Avanço nos meios de pagamentos
Independentemente do que vai acontecer em relação ao sistema de pagamento do Whatsapp, os pagamentos móveis via app vêm apresentando uma grande expansão, um movimento que deverá ser impulsionado no pós-Covid pelo mundo low touch, que evolui na esteira das preocupações dos consumidores com sua saúde.
De acordo com a segunda edição do estudo “Panorama dos meios de pagamento no varejo brasileiro”, desenvolvido pela Sociedade Brasileira de Varejo e Consumo (SBVC) em parceria com a OfferWise, a adoção de meios de pagamento como apps e carteiras digitais foi acelerado pela pandemia: 70% das empresas entrevistadas fizeram alguma mudança em sua estratégia de meios de pagamento nos últimos 12 meses e 58% modificaram suas estratégias para lidar com os efeitos do Covid-19. Carteiras digitais, parcerias com marketplaces e empresas de cashback e QR Codes são as principais respostas do varejo para lidar com os efeitos do coronavírus.

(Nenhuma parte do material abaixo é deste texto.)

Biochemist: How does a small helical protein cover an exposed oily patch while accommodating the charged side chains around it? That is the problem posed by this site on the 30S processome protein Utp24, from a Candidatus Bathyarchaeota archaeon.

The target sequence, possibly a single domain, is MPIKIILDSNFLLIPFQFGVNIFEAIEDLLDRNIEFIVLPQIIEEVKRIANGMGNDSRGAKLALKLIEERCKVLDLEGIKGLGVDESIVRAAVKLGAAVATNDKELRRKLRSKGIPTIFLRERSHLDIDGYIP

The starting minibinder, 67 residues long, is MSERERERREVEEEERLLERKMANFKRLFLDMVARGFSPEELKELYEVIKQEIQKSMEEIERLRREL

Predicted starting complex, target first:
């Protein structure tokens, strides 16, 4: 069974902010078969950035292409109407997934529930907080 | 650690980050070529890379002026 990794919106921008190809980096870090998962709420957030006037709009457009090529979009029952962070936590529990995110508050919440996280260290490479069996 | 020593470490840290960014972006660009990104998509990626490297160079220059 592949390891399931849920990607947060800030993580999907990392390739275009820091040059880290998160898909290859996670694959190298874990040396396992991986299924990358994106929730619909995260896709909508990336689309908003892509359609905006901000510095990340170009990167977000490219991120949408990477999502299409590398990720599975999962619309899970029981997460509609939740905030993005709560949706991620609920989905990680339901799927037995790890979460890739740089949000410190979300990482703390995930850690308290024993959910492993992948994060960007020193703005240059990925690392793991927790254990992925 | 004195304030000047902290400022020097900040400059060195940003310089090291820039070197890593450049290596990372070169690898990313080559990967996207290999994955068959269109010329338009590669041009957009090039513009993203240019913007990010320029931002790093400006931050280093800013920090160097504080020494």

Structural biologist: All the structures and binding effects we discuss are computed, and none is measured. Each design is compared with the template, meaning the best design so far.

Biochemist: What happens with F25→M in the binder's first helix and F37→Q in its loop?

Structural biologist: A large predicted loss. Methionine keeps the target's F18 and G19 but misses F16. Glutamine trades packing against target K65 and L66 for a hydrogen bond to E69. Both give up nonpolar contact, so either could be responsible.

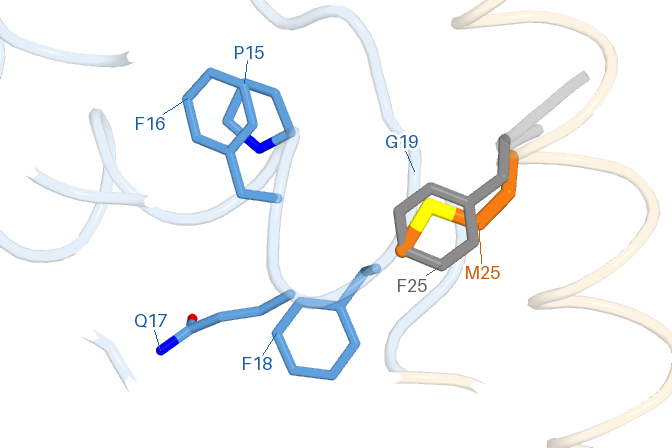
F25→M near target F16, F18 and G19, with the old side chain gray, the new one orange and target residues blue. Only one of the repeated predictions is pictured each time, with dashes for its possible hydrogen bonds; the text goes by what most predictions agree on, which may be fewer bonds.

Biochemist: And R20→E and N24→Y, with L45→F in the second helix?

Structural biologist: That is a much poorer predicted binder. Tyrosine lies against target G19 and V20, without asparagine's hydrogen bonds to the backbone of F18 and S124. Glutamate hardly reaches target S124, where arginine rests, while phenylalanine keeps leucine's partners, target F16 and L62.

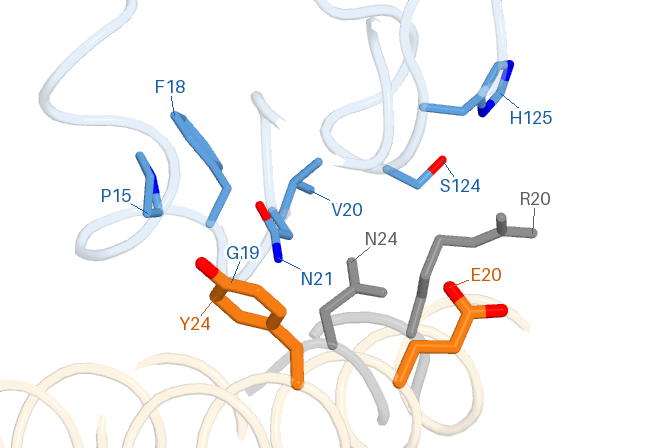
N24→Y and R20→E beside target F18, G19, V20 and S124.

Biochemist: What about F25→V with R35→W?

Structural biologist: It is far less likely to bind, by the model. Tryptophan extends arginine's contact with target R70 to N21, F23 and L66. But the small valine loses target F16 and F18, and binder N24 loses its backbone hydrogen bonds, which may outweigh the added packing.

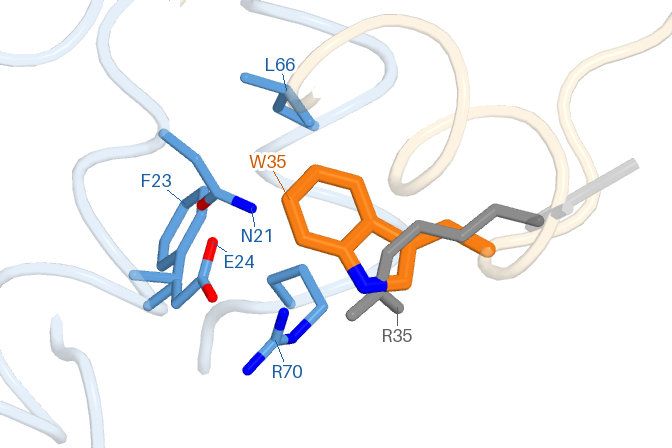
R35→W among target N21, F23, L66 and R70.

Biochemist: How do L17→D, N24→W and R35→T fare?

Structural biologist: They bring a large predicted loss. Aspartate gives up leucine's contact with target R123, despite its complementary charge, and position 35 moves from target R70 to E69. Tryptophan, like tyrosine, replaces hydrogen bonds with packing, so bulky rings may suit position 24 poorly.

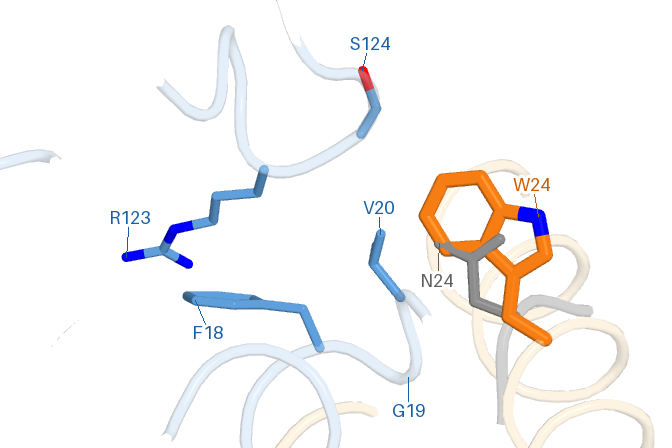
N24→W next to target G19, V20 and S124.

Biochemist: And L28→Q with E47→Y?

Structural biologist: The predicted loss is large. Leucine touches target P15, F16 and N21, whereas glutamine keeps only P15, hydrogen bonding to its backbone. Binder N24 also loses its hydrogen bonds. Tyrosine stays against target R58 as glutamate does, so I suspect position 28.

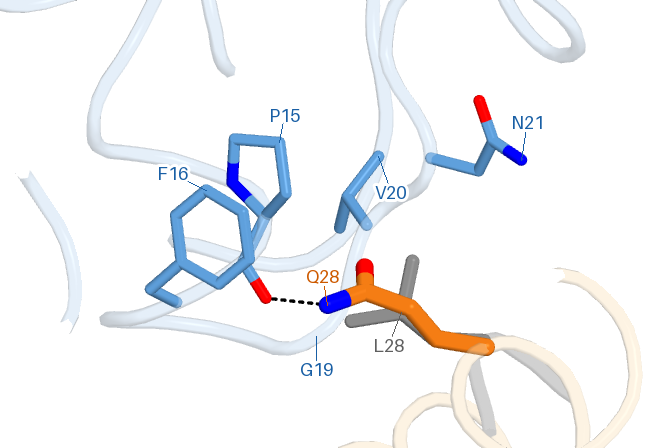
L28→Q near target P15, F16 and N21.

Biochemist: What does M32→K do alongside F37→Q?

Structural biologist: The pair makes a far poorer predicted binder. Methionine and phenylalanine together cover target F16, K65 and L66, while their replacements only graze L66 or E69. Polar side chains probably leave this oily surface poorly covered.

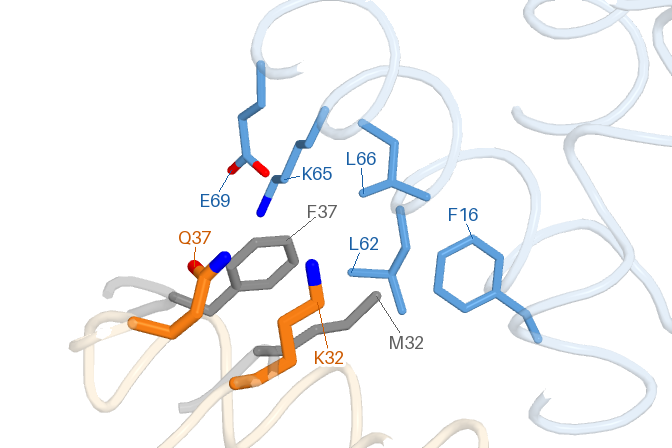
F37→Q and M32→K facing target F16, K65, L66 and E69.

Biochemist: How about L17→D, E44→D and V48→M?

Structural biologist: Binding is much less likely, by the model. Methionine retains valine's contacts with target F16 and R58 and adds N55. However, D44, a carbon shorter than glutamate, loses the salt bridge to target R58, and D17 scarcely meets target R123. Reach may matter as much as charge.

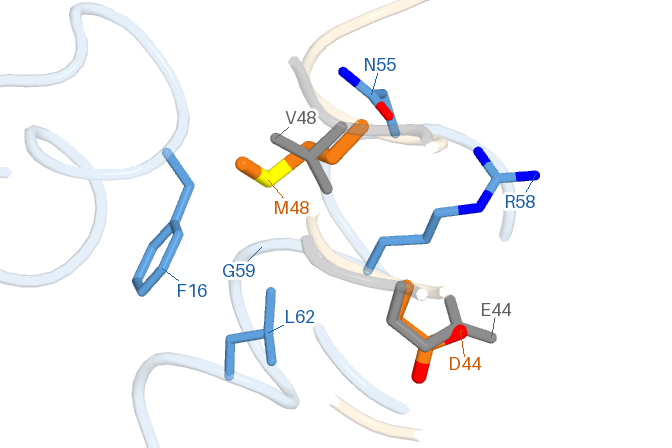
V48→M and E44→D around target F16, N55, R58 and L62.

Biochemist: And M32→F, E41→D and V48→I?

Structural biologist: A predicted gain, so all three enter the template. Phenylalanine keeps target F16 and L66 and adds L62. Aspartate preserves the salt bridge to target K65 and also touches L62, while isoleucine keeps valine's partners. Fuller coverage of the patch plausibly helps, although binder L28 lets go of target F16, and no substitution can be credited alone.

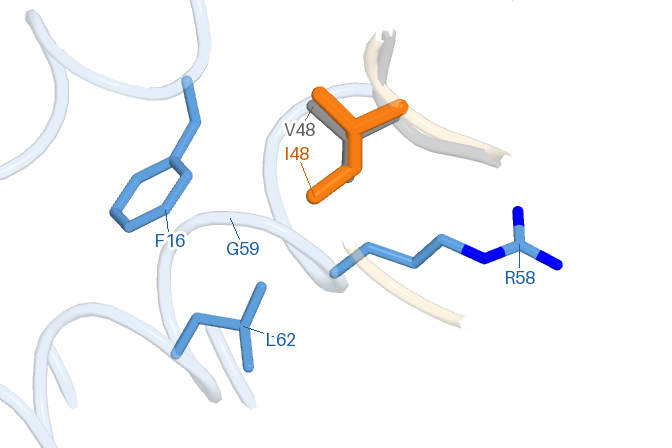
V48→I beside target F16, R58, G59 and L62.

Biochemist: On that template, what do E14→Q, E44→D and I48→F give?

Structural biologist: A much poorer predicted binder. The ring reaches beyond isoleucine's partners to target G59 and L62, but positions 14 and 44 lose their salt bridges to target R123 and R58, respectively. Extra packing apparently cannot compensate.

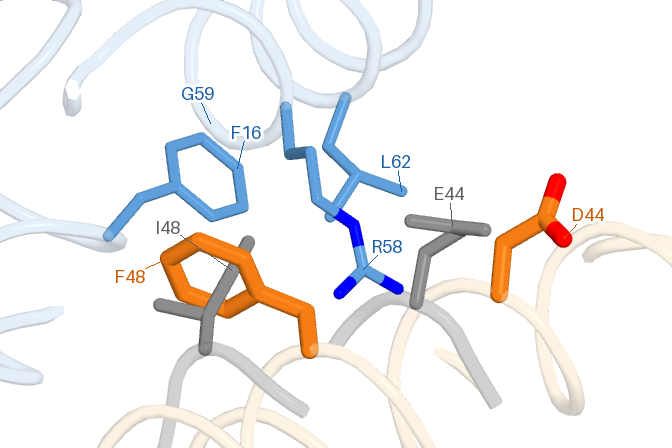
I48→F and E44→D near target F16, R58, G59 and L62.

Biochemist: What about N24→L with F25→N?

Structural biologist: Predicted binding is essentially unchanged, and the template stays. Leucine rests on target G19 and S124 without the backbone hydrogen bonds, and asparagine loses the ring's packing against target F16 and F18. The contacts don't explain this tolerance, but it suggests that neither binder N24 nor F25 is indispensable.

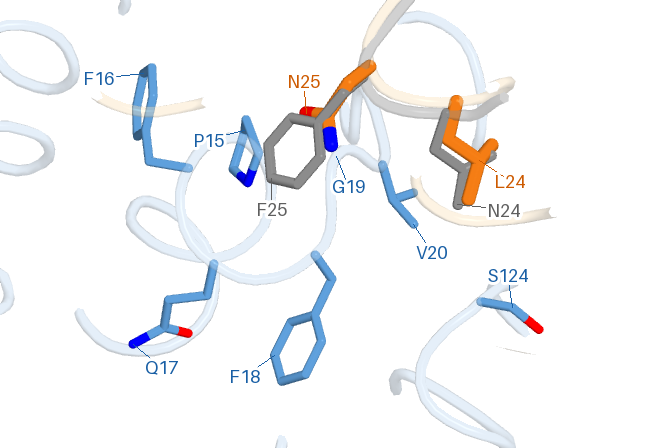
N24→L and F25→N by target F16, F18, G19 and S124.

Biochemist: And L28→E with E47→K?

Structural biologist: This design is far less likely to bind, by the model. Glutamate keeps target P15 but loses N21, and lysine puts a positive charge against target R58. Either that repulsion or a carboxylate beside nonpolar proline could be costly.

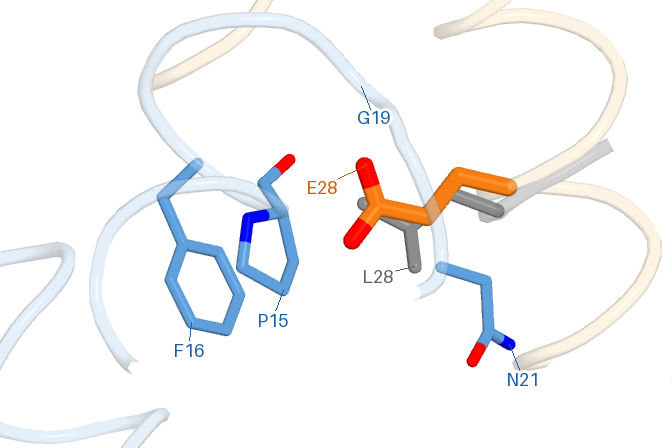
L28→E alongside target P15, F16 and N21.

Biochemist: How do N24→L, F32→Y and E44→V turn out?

“O uso mais intenso de meios de pagamento digitais é positivo para a economia do País, pois aumenta a formalização do mercado e torna mais fácil alcançar a população desbancarizada”, analisa Eduardo Terra, presidente da SBVC. Para ele, carteiras digitais e pagamentos via app não são mais uma tendência, como eram na primeira edição do estudo, de 2018. “Não é exagero dizer que avançamos cinco anos em cinco meses. O Covid-19 acelerou a transformação digital do varejo e a adoção de novos hábitos pelos consumidores”, afirma Terra.
O estudo fez uma radiografia dos principais meios de pagamento que são utilizados por consumidores e empresas do setor, mostrando que os meios digitais ganharam espaço nos últimos dois anos. Atualmente, 21% dos consumidores realizam pagamentos via aplicativo, índice que era de apenas 4% em 2018. A opção de pagamento móvel é oferecida por 62% das empresas, conta 13% há dois anos.
A pandemia também provocou uma aceleração no uso de meios alternativos, como o cashback, que saltou de 17% para 25%. Cupons de descontos e programas de fidelidade mantiveram índices semelhantes ao da edição anterior do estudo (31% e 22%, respectivamente). Por outro lado, 43% dos consumidores entrevistados dizem não usar nenhum desses meios de pagamento. “Essa é uma oportunidade para o varejo se fazer mais presente na vida dos clientes, oferecendo conveniência e vantagens financeiras como forma de criar um relacionamento mais sólido”, comenta o presidente da SBVC.
O estudo mostra que o tipo de pagamento utilizado pelos clientes varia conforme o tipo de compra e produto: normalmente, bens duráveis são pagos com cartão de crédito (muitas vezes parcelado), enquanto para as compras de consumo imediato o pagamento nas lojas físicas é realizado com cartão de débito ou dinheiro.
Para as compras online, o cartão de crédito é o principal meio. “A relevância do meio de pagamento é muito mais cultural do que tecnológica, e a sua evolução dependerá do comportamento das próximas gerações (nativas digitais) e de sua aceitação de meios de pagamento mais convenientes, integrados ao smartphone ou a wearables“, afirma Terra.